**Exercise details**
The required output is the line containing "Q40M beside target" followed by every later line through the end of the data, all reproduced exactly.

======== Supplied records ========

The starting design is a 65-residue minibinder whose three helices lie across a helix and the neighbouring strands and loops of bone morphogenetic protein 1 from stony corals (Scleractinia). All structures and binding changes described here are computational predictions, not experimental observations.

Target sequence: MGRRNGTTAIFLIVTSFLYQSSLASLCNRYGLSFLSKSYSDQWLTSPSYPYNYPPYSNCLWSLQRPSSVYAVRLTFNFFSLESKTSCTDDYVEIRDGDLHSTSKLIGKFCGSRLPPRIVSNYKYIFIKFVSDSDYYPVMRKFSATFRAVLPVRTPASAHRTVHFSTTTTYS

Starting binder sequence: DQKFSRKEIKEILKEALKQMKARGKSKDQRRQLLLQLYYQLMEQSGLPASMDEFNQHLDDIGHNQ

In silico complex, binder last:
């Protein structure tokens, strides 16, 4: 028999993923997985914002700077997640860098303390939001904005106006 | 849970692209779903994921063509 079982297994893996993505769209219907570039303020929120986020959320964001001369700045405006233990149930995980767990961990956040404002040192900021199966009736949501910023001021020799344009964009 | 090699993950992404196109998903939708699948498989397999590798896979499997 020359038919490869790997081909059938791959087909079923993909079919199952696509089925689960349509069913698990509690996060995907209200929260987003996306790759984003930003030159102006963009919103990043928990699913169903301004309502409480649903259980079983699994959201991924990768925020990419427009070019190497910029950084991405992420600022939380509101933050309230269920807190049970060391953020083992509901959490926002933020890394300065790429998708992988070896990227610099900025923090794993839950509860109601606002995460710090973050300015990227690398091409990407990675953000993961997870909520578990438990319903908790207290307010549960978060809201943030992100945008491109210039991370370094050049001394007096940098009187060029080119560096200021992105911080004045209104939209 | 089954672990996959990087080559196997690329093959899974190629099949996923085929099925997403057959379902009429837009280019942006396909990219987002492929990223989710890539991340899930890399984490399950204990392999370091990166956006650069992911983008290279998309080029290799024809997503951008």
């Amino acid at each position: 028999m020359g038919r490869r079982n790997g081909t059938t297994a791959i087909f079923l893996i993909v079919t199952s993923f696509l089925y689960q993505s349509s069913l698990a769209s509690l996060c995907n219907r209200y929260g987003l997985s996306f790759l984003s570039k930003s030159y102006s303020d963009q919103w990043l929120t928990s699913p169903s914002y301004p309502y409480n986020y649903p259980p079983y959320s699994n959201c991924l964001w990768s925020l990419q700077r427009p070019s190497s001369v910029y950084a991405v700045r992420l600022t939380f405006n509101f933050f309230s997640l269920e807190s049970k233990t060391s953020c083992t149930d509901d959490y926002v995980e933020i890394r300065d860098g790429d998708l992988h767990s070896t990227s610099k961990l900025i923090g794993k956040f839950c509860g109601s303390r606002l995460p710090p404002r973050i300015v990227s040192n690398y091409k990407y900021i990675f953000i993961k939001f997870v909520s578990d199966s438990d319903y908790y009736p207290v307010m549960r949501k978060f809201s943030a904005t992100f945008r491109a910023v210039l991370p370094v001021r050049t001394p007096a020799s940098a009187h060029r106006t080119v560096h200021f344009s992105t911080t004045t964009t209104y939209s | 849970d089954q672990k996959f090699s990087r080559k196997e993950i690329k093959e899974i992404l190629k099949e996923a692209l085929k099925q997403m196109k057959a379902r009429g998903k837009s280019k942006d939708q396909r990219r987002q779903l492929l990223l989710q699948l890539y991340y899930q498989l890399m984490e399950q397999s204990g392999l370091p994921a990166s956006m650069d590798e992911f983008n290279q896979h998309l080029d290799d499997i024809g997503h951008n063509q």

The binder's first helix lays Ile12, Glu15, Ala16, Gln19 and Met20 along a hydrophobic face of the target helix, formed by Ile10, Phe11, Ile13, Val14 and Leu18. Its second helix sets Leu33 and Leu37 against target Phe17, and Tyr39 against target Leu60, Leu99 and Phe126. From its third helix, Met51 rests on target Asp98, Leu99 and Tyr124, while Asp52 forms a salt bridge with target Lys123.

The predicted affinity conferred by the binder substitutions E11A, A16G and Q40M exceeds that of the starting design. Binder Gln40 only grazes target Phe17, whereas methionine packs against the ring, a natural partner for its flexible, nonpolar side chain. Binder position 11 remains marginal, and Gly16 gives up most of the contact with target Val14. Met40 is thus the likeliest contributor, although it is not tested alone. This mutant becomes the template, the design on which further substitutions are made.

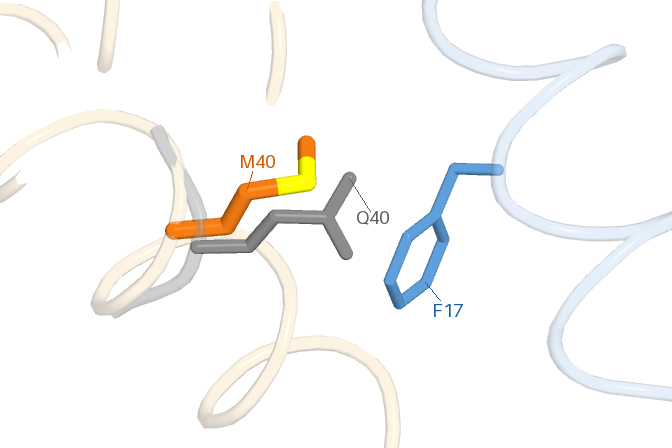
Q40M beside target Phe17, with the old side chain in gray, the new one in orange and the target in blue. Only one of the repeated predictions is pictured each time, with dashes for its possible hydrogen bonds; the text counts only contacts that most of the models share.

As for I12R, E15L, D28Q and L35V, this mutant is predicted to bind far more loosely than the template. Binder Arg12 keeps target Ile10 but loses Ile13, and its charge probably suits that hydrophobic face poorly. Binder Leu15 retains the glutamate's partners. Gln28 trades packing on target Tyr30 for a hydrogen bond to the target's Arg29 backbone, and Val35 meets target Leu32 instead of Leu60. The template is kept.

========

**Exercise answer**
Q40M beside target Phe17, with the old side chain in gray, the new one in orange and the target in blue. Only one of the repeated predictions is pictured each time, with dashes for its possible hydrogen bonds; the text counts only contacts that most of the models share.

As for I12R, E15L, D28Q and L35V, this mutant is predicted to bind far more loosely than the template. Binder Arg12 keeps target Ile10 but loses Ile13, and its charge probably suits that hydrophobic face poorly. Binder Leu15 retains the glutamate's partners. Gln28 trades packing on target Tyr30 for a hydrogen bond to the target's Arg29 backbone, and Val35 meets target Leu32 instead of Leu60. The template is kept.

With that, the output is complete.